I don’t particularly like everything about the US. I don’t like American supermarkets, I don’t like the way some Americans treat their bodies, I don’t like some of the country’s laws, and so on. So how is it possible to miss something American so much that it almost hurts? I have an aching feeling in my stomach that signifies my desire to go back to New York as soon as possible.
New York really is my city. So many people say they would never be able to live in a city as crowded like New York, but to me there is nothing that seems more perfect. I am not talking about spending my entire life there, but about a year, doing an internship, or temporary job while really, really getting to know the city. That’s my dream. Someone I love would just have to go with me, but that’s a different story.
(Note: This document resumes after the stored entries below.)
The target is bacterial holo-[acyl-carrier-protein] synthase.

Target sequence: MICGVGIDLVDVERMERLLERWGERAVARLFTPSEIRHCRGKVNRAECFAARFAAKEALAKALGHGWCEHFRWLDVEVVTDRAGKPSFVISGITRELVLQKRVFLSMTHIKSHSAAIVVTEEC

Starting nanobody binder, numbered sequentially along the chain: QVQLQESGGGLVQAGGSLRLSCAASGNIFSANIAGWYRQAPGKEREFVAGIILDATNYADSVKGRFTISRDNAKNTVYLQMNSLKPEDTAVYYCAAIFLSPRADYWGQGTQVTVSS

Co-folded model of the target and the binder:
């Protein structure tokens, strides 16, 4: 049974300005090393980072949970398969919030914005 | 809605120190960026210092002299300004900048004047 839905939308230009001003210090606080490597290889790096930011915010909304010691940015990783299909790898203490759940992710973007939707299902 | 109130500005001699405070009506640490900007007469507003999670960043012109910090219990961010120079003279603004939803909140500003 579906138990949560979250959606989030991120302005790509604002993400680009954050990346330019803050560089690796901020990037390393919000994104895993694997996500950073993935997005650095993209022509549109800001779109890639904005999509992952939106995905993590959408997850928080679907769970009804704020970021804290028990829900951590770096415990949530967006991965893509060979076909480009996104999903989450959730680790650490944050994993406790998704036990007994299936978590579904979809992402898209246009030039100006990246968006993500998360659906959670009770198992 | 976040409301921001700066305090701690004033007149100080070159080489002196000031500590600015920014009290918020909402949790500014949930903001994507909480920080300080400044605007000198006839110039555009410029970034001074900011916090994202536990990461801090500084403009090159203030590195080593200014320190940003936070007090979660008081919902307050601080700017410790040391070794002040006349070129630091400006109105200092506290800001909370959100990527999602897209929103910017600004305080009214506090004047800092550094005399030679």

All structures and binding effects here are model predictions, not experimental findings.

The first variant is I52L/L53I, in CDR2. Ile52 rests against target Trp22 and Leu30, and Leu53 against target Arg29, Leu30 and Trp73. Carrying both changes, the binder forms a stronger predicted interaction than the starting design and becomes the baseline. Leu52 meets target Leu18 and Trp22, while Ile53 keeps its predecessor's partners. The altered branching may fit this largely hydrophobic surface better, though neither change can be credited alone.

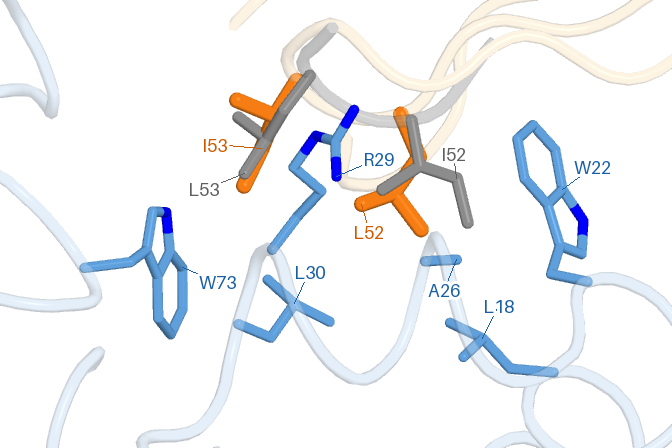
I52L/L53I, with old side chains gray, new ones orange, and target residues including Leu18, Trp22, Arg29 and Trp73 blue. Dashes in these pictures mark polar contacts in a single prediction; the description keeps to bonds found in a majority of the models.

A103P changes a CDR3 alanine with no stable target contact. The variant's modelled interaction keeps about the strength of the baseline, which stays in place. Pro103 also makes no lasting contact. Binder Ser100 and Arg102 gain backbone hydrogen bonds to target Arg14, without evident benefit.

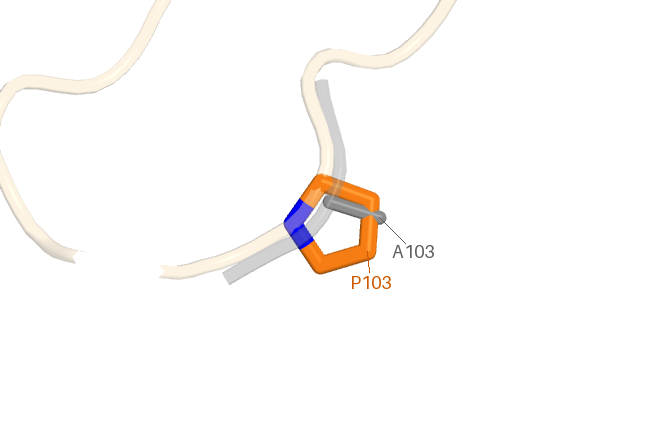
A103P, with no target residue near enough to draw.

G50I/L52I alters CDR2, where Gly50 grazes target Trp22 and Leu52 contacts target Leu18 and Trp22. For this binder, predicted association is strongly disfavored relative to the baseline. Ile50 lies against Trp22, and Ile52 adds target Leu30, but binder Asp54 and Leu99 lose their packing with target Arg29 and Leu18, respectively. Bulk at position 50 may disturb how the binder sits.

I want to roam the streets aimlessly, without the restlessness of knowing you’ll be there for only a couple more days. I want to get completely lost, hide away in the most far away corners of the most sketchy alleys, meet her most interesting inhabitants, listen to and absorb all their turbulent stories. I want to find treasures in small vintage boutiques, or old books that used to belong to the New Yorkers of decades past. I want to feel like I am part of it all, as if I’ve always lived in the most amazing city in the world.
An anthem to New York is bound to end up filled with cliche’s, because so many people have fallen in love with The – one and only – City and have tried to describe how it feels to be there, to not be there but to want to be there. The phrases have start to feel exaggerated- no city could be that magical, surely? All, I can say is: they are right, everyone is telling the truth and you will never know unless you go. Just, you know, when you do.. Take me with you.
All I can do now is look at my pictures, swallow in my NY-dreams and binge watch TV series and movies that feature New York prominently until I have enough money to go back.